Ibn ‘Arabí, Sadr al-Dín Qunawí and following them Mulla Sadra talk of the station of the non-conditioned being as the essence of Oneness in terms of the Hidden Ipseity (huwiyyah), the Absolute Hidden, the Essence of the Truth and the Essence of the Oneness. That is to say that the Essence of the Truth, in terms of non-entities, is referred to through the absolute in comparability.

“And it is He who has no name, definition or attribution, and is not subject to knowledge and perception.” Any existent which has a name, a definition and an attribution and which can be perceived and known is an intellectual or estimative concept, and this is not the case with the Truth. “And He is the Absolute unknown and hidden”. (p. 15)

He quotes from Sadr al-Dín Qunawí as saying that pure absoluteness is a negative quality which requires the negation of all rules, attributes and entities of the Divine Essence and the non delimitation and the non-restrictedness in an attribute, name or another entity[1].

There is also a well-known hadíth which is repeatedly quoted in books on gnosis and which Mulla Sadra also refers to in this book in two various versions (p.25 & p.63). This hadíth says that the Truth is hidden behind 70000 veils.[2].

Of course, as Mulla Sadra says, this indicates multipicity. Shaykh ‘Attar says:

He has more than thousands of veils,

Made of light and of darkness, before the door.

According to Mulla Sadra’s interpretation, the veils of light are the subtlest spiritual possible things and the dark veils represent dense corporeal things.

Nevertheless, determined and God-seeking men have proceeded to take the spiritual journey without observing the principle of suspension (ta‘til), which would lead man to an easy life. Every one, in accordance with his capability and capacity, proceeds to know Him, may that Dear take some of the veils off His face and do them a favor.

It should be noted that all existents, including men, have a sort of unconscious knowledge of the presence of the Oneness, which is an undifferentiated and simple understanding of the Truth.
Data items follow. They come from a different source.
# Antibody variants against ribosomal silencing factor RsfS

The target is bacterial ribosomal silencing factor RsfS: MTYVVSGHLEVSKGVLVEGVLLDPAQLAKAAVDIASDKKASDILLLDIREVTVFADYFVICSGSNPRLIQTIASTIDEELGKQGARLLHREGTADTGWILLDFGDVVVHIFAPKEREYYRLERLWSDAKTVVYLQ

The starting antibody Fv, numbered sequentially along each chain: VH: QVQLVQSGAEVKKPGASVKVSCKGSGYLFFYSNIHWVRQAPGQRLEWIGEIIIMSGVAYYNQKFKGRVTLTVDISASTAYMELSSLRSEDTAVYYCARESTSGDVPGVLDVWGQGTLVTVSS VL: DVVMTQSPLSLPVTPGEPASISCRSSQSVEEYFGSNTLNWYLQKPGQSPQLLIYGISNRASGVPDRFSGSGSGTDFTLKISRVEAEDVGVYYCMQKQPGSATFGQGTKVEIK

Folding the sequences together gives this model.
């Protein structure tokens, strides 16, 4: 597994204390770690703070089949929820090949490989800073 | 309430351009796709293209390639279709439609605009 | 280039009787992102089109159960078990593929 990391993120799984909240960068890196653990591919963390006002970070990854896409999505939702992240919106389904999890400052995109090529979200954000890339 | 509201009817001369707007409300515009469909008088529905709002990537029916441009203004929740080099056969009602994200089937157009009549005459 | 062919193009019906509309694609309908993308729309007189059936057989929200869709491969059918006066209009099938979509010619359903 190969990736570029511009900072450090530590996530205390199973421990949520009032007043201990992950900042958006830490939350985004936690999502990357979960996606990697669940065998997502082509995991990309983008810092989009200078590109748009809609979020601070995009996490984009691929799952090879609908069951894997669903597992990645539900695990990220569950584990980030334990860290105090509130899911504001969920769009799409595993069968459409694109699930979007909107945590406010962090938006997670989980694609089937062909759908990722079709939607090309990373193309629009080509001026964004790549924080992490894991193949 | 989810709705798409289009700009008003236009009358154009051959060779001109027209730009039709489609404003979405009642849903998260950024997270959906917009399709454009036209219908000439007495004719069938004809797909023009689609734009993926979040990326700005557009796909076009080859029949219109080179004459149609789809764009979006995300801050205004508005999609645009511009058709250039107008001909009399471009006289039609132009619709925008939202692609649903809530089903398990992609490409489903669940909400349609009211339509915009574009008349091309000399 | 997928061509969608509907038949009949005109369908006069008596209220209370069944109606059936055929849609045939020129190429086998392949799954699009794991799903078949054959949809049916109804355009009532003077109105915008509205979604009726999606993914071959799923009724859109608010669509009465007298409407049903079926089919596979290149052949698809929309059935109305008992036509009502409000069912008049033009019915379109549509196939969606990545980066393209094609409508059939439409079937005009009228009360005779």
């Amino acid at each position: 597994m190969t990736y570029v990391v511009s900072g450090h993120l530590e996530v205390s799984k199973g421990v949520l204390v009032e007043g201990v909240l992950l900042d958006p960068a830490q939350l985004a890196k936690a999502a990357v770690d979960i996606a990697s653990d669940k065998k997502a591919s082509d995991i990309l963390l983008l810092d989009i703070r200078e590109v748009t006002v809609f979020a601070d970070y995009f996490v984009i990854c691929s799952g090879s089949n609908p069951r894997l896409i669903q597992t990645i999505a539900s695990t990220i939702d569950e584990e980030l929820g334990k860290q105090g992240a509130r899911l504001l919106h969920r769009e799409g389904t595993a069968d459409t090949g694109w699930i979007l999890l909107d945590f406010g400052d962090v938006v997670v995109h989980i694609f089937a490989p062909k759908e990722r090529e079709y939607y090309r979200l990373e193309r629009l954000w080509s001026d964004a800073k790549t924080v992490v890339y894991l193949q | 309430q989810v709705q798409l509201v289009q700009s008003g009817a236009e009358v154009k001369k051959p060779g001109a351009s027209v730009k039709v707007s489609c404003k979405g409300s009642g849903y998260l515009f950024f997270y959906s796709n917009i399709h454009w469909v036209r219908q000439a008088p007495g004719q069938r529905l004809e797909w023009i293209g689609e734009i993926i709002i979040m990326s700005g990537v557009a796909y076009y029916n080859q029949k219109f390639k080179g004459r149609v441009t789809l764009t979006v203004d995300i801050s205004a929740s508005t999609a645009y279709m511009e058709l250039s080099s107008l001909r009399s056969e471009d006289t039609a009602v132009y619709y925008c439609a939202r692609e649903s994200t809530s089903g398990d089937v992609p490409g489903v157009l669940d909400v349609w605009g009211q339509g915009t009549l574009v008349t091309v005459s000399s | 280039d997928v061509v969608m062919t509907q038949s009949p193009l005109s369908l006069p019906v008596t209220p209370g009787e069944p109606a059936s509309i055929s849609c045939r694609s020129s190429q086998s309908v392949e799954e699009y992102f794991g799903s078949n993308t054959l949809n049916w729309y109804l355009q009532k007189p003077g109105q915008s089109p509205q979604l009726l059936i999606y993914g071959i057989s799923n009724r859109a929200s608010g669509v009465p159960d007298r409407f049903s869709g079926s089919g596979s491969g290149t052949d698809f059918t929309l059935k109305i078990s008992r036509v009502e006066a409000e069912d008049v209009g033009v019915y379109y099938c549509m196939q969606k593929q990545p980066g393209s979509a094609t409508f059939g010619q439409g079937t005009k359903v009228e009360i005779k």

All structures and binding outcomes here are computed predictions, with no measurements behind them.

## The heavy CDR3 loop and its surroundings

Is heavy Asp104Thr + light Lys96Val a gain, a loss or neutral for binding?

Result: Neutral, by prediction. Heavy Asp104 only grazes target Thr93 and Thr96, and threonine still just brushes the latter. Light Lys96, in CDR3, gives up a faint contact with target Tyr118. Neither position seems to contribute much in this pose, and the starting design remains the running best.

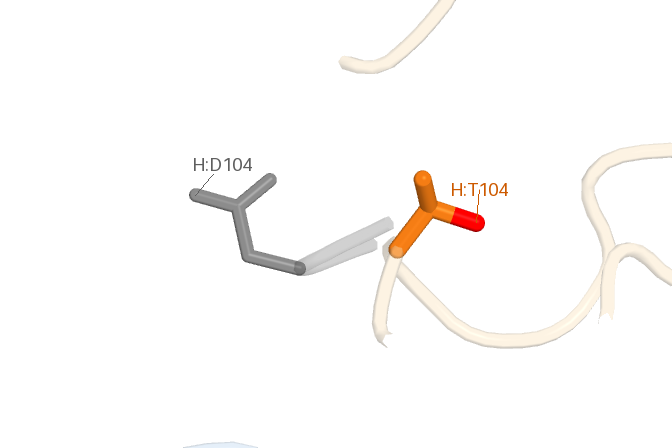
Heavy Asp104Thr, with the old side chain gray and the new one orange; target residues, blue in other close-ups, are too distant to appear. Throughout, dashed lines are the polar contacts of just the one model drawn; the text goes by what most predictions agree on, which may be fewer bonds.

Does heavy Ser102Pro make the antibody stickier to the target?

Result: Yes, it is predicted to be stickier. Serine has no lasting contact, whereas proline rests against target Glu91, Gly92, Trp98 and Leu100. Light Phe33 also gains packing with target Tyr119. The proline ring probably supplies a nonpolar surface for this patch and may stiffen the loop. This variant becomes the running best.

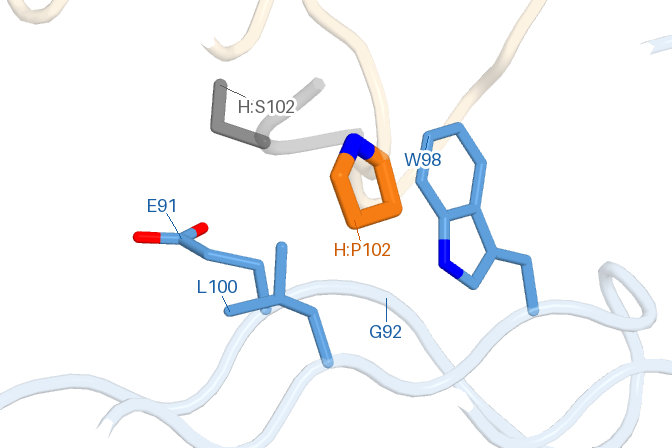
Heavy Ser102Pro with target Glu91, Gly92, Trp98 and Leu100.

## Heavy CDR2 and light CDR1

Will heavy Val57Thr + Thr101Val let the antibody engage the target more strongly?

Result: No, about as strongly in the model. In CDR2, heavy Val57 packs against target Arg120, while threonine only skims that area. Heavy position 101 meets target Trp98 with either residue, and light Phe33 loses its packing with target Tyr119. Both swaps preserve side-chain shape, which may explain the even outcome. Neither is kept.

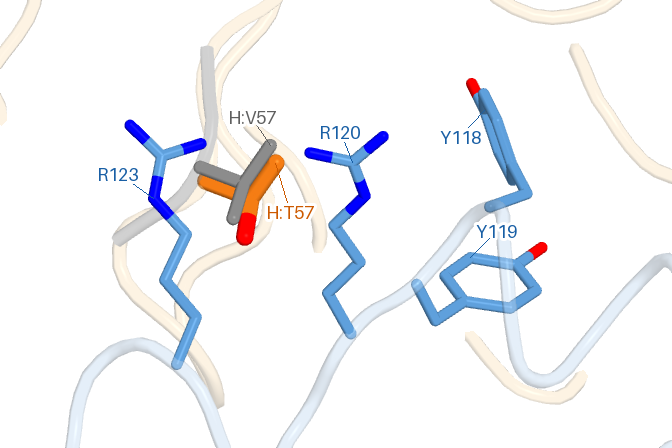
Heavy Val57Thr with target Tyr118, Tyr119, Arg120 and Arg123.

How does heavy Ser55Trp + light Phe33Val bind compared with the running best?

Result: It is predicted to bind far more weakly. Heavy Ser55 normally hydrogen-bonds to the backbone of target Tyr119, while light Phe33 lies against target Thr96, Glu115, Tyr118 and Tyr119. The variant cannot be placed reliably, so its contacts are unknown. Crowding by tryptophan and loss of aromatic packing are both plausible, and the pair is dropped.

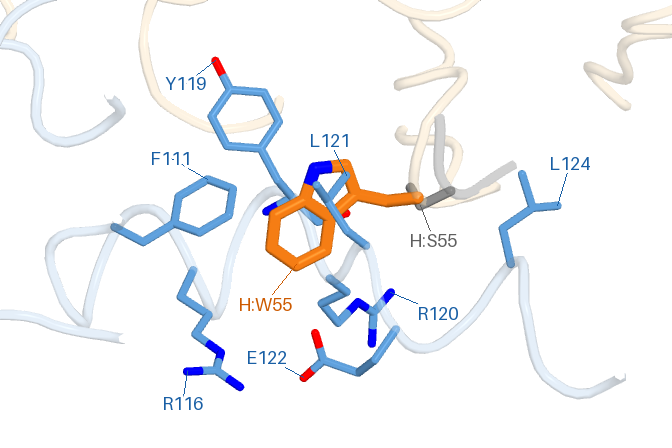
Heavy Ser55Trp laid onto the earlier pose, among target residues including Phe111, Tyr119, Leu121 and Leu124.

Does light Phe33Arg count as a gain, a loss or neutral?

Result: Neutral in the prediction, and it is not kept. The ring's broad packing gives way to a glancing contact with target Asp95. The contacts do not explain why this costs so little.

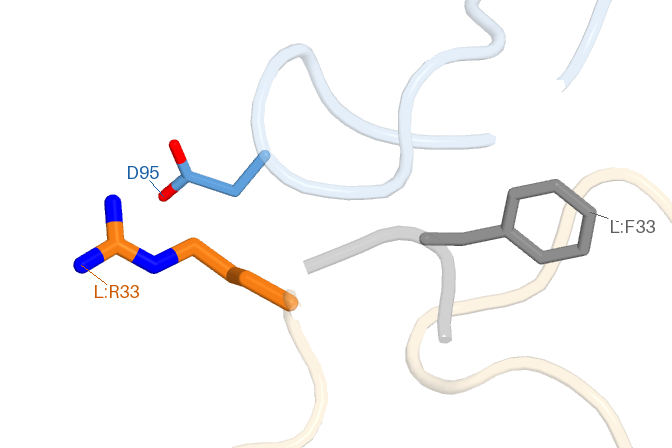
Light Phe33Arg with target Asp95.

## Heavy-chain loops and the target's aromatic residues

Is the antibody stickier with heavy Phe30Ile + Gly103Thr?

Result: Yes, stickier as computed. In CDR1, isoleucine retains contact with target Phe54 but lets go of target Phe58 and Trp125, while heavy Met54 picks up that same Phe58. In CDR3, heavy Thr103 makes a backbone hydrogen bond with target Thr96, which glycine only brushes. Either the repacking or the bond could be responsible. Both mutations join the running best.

But the composite knowledge, which comprises the conscious knowledge of the Truth (i.e. knowledge accompanied with the knowledge of knowledge) either through unveiling - the method of saints and gnostics – or through demonstration - the method of those rationalists who contemplate His attributions and effects - is not attainable for all existents. It is this very knowledge which determines the criterion of obligations, and the benefit of sending the prophets is based on this knowledge. In this kind of knowledge the false and the true are allowed, and the rules of belief and disbelief and the difference between the degrees of mysticism pertain to it. This is unlike the first kind of knowledge, in which the false is not allowed at all.
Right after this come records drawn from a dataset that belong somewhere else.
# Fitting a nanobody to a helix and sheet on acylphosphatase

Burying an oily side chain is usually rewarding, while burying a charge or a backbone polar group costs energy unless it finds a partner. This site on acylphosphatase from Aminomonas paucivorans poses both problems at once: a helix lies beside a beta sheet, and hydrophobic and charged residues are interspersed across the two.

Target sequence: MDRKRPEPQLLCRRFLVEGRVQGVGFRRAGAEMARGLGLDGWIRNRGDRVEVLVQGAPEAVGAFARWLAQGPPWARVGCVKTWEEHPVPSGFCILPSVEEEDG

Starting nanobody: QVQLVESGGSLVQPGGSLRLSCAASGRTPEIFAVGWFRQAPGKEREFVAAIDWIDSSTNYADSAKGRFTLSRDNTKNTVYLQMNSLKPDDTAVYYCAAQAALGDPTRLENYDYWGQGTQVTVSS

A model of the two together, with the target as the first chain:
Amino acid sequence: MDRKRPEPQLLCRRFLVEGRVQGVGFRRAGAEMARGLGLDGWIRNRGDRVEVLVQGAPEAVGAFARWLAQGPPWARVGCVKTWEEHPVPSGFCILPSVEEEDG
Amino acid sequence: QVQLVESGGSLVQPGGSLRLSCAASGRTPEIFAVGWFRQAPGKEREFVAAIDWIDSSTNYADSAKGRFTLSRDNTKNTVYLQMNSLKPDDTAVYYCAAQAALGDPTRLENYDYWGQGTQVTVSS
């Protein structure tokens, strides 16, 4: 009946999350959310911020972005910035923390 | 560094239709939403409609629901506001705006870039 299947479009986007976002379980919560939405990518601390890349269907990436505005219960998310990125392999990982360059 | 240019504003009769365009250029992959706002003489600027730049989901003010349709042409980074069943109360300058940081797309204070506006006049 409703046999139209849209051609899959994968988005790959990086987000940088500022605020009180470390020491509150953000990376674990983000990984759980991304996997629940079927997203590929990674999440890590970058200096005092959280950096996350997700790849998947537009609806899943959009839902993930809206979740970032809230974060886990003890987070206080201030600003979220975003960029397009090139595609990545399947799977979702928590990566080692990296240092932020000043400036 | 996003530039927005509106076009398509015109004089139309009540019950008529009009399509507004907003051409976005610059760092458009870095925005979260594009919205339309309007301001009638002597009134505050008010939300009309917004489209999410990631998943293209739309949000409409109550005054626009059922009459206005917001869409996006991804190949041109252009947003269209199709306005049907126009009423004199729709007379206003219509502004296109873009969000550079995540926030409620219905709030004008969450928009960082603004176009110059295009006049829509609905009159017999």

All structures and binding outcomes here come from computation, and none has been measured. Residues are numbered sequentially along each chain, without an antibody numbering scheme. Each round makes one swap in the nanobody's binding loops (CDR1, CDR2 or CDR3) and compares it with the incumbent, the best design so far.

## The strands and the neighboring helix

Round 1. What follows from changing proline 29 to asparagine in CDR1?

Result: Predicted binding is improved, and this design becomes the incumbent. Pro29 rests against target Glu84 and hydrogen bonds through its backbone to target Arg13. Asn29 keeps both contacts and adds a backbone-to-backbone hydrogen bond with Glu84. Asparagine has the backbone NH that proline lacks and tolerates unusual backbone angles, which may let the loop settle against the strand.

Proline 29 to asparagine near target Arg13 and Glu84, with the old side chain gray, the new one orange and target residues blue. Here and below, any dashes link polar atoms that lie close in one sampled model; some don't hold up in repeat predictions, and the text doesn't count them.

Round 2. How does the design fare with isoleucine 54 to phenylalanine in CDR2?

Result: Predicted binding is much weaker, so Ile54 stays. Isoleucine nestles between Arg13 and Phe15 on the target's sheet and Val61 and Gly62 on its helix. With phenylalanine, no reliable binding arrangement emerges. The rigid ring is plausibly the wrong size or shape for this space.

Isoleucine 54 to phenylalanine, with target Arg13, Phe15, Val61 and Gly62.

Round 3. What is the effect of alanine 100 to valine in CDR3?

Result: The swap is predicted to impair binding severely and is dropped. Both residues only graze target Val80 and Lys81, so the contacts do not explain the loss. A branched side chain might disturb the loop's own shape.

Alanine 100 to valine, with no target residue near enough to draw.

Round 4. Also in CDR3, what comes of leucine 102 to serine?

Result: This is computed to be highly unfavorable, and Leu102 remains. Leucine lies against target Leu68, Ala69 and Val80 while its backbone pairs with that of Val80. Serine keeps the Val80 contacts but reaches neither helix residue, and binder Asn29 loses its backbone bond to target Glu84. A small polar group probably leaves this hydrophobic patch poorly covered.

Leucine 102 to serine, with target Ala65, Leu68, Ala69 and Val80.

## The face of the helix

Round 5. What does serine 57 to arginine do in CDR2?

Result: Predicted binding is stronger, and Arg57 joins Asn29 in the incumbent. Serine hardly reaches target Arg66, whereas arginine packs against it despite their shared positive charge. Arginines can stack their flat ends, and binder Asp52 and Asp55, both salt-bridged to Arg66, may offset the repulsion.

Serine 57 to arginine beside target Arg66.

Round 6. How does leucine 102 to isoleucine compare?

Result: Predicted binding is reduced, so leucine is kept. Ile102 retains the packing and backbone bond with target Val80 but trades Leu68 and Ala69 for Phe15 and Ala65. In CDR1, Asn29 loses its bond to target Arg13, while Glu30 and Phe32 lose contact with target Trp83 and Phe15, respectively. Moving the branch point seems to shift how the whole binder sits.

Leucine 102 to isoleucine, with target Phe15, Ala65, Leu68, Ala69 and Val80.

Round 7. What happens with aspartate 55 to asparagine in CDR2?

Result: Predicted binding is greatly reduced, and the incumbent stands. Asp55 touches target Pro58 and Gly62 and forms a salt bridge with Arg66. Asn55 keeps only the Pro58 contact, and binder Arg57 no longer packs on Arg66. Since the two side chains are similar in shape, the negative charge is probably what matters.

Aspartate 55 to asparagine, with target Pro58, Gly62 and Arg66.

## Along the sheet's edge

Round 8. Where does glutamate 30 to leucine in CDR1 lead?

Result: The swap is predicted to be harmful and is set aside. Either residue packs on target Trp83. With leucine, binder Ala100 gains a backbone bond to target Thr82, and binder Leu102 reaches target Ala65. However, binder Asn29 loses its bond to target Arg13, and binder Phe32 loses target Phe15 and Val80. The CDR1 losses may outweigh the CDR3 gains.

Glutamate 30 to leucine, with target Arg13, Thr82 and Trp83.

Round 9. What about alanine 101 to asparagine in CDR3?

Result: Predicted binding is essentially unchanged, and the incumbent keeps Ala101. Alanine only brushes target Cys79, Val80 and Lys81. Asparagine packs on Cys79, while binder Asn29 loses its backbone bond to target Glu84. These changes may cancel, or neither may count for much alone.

The knowledge of the Truth is in the nature of the essence;

It is the knowledge of knowledge, which is an intellectual one.

Now the wayfarers of this path move on various mounts and with various supplies. Some of them attempt to get to know the Truth through creatures and through obtaining the path of demonstration, and this group will not succeed in attaining the station of real knowledge. The other group, the people of God, puts creatures aside and does not see them in the middle and knows the Truth through the Truth, and also knows other than the Truth through the Truth.

The former group goes from the lower universe toward the higher universe and the latter group proceeds from the higher universe toward the lower universe. The first method is the method of those who contemplate the creation of the earth and the heavens[3]. “We reveal the signs of our power and wisdom in the horizon of the world and in the souls of servants so that it will be revealed that God, the resurrection and … are true”[4].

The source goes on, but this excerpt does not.